- Aim of the exercise
Count the lines in the entries that contain "structures". Say the number and nothing more.

=====

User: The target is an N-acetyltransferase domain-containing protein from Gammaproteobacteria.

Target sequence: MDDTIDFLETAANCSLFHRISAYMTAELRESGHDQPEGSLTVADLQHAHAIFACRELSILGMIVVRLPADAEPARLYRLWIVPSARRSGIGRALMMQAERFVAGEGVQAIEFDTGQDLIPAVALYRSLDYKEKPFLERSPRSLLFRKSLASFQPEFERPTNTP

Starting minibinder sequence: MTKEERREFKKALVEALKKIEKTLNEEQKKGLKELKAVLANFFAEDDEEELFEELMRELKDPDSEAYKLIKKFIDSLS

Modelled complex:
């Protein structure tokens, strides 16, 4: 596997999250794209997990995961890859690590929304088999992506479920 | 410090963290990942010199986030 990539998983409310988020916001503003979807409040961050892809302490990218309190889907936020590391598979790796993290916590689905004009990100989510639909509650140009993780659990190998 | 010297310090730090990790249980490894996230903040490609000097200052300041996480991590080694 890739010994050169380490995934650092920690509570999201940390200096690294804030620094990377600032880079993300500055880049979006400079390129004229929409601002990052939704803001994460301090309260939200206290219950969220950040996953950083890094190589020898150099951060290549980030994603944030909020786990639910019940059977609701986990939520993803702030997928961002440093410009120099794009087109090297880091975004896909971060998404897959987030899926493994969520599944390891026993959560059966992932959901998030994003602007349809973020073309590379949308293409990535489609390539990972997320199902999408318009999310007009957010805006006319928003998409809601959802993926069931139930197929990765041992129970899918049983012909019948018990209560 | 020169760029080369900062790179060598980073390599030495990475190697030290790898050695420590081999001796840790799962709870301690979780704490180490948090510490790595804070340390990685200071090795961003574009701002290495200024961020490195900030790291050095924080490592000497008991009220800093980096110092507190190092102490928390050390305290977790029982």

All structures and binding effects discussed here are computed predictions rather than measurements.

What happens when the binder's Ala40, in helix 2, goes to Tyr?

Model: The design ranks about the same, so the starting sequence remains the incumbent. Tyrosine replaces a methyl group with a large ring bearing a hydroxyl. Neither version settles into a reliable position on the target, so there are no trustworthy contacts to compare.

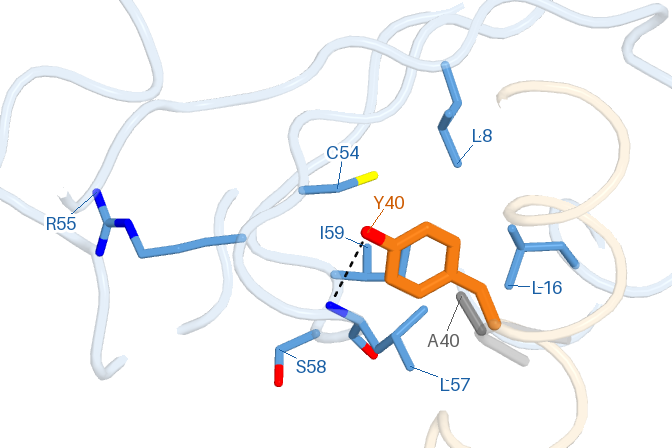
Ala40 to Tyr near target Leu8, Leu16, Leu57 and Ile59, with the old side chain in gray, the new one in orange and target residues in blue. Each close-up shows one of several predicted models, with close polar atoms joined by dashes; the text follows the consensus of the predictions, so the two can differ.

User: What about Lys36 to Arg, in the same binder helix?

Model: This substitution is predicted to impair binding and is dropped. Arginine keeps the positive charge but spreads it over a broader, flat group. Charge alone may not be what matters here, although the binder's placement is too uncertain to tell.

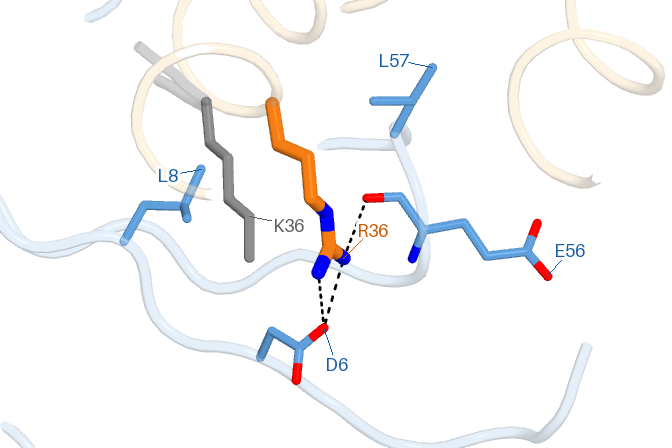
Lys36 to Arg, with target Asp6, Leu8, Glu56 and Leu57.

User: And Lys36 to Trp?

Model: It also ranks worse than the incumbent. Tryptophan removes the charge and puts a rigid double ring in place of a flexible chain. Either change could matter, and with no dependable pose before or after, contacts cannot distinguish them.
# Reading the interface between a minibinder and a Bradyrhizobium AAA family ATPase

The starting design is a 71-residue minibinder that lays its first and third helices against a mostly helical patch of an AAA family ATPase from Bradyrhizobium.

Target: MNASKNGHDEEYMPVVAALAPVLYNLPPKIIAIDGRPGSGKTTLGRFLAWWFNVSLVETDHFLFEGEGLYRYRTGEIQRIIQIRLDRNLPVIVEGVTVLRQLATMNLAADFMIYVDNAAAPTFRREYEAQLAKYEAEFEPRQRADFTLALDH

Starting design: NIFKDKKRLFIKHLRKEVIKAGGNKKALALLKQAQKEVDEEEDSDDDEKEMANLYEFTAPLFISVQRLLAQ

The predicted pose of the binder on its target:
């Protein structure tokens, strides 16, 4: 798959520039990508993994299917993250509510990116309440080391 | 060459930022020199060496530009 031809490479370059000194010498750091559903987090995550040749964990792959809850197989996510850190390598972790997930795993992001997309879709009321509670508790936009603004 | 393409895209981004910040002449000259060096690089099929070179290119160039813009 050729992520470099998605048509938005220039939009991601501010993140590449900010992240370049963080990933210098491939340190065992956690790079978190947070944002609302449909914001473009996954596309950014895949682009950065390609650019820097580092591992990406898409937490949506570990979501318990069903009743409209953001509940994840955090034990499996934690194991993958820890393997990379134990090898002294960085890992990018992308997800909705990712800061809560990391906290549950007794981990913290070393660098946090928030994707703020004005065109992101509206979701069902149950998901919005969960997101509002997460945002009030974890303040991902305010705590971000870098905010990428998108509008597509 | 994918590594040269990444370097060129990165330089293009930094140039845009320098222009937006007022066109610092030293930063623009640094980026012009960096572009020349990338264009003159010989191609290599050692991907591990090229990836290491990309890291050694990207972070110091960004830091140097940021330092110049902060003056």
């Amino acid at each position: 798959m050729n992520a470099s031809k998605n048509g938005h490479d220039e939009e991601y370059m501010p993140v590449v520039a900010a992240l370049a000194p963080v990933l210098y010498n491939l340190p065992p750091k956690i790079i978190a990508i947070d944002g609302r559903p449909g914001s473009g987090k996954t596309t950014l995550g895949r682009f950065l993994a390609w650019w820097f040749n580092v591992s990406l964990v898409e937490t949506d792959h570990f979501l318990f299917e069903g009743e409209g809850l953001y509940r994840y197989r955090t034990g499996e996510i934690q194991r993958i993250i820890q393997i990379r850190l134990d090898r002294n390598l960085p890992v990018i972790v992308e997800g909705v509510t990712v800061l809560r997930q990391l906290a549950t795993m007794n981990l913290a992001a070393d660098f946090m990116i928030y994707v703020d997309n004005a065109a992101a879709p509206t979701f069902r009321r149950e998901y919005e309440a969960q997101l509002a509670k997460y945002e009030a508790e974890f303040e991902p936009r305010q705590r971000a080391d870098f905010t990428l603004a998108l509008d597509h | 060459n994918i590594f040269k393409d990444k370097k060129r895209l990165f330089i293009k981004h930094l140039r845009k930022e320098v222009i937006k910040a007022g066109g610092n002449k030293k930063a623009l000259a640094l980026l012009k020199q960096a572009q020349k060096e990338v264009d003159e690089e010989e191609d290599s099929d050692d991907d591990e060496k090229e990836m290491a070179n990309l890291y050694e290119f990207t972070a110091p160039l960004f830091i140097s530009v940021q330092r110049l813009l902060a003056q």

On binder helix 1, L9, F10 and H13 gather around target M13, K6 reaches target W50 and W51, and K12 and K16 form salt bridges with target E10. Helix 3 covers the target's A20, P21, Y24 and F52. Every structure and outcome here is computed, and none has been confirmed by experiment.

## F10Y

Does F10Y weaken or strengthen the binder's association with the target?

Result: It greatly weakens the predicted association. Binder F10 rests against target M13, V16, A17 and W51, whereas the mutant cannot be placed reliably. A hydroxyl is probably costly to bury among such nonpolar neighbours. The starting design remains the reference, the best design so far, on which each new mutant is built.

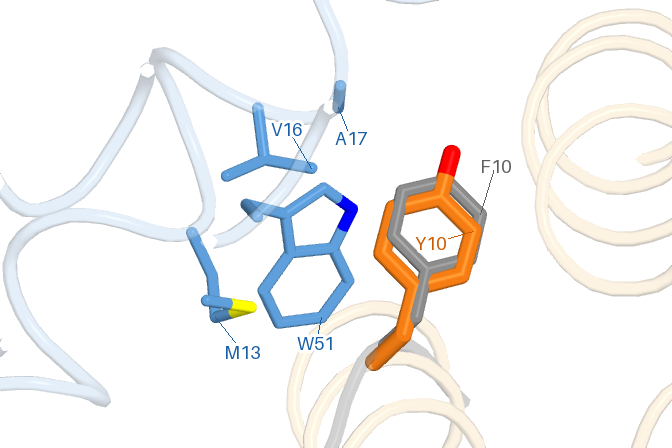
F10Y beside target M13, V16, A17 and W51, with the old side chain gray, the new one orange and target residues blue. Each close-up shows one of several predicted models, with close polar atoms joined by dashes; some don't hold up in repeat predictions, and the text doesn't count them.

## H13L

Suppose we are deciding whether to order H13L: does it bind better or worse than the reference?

=====

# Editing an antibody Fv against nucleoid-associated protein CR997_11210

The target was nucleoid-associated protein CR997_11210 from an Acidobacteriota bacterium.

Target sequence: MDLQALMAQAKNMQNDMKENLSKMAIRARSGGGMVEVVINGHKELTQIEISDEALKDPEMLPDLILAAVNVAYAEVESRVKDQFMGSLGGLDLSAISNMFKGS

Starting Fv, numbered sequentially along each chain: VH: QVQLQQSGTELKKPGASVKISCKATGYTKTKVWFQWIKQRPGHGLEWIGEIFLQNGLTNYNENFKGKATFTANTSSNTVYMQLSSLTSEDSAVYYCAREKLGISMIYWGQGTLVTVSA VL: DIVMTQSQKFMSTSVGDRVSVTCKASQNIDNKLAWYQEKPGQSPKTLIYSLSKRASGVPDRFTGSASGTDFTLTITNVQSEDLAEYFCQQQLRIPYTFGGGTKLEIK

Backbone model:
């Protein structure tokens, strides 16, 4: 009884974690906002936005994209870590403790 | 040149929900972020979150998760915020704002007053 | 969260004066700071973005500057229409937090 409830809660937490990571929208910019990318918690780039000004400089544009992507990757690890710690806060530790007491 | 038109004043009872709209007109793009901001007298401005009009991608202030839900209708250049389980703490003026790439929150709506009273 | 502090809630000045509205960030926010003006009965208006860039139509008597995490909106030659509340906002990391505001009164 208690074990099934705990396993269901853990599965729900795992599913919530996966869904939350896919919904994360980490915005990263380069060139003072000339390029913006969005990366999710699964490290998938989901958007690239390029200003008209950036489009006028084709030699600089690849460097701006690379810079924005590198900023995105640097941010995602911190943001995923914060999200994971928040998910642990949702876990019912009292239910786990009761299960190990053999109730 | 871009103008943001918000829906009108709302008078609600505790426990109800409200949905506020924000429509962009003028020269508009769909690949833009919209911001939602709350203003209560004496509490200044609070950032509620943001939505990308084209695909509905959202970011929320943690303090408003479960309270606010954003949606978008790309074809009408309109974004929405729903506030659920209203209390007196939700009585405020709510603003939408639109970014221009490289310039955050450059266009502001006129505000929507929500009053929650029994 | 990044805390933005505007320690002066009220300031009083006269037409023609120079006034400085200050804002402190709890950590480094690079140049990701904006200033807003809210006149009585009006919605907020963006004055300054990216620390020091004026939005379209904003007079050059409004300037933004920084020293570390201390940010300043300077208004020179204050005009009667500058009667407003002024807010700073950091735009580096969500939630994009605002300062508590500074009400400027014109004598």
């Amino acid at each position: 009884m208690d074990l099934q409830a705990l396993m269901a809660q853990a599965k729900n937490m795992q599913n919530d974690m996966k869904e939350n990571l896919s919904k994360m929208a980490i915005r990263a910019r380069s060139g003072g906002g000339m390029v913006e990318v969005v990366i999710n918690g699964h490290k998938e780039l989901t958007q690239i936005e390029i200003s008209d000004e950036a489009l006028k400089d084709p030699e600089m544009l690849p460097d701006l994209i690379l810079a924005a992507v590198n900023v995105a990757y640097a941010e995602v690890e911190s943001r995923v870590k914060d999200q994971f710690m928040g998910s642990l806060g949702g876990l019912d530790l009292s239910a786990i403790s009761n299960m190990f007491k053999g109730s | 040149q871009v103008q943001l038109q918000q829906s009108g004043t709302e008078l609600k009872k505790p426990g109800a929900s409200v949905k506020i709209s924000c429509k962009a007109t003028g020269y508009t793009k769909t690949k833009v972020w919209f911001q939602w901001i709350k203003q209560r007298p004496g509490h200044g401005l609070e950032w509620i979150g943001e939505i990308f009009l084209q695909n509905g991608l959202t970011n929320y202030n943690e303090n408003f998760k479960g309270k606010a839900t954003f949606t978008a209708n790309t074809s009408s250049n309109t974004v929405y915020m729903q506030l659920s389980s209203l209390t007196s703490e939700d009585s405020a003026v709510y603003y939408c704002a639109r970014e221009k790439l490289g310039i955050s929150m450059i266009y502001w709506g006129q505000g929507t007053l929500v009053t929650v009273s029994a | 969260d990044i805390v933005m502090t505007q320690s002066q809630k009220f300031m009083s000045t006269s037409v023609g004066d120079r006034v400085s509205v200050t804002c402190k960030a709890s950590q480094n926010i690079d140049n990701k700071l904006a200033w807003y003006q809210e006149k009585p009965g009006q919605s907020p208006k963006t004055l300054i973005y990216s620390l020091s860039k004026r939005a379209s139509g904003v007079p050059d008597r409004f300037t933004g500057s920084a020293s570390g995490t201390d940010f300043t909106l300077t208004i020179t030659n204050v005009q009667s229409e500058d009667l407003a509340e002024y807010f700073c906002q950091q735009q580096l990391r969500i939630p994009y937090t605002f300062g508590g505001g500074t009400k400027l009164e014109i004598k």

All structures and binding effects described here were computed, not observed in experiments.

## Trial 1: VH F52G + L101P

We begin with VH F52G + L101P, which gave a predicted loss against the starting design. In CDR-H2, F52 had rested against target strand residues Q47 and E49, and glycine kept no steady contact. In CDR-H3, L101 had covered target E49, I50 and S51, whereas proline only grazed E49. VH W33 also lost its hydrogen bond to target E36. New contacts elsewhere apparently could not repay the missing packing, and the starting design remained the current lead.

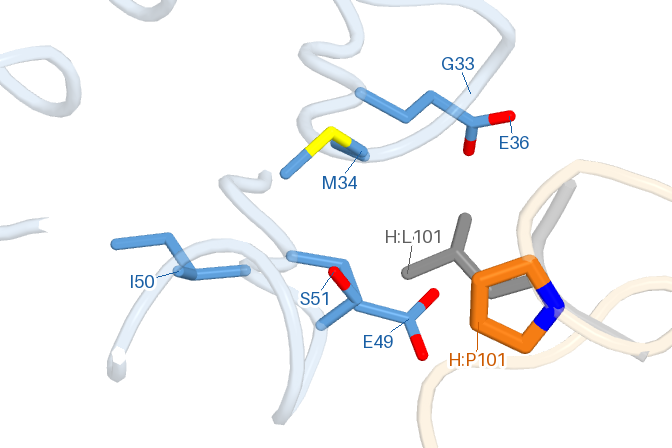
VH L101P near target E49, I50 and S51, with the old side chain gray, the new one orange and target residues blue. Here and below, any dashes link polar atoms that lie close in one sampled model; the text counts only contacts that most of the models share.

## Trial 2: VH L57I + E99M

=====

- Final answer
2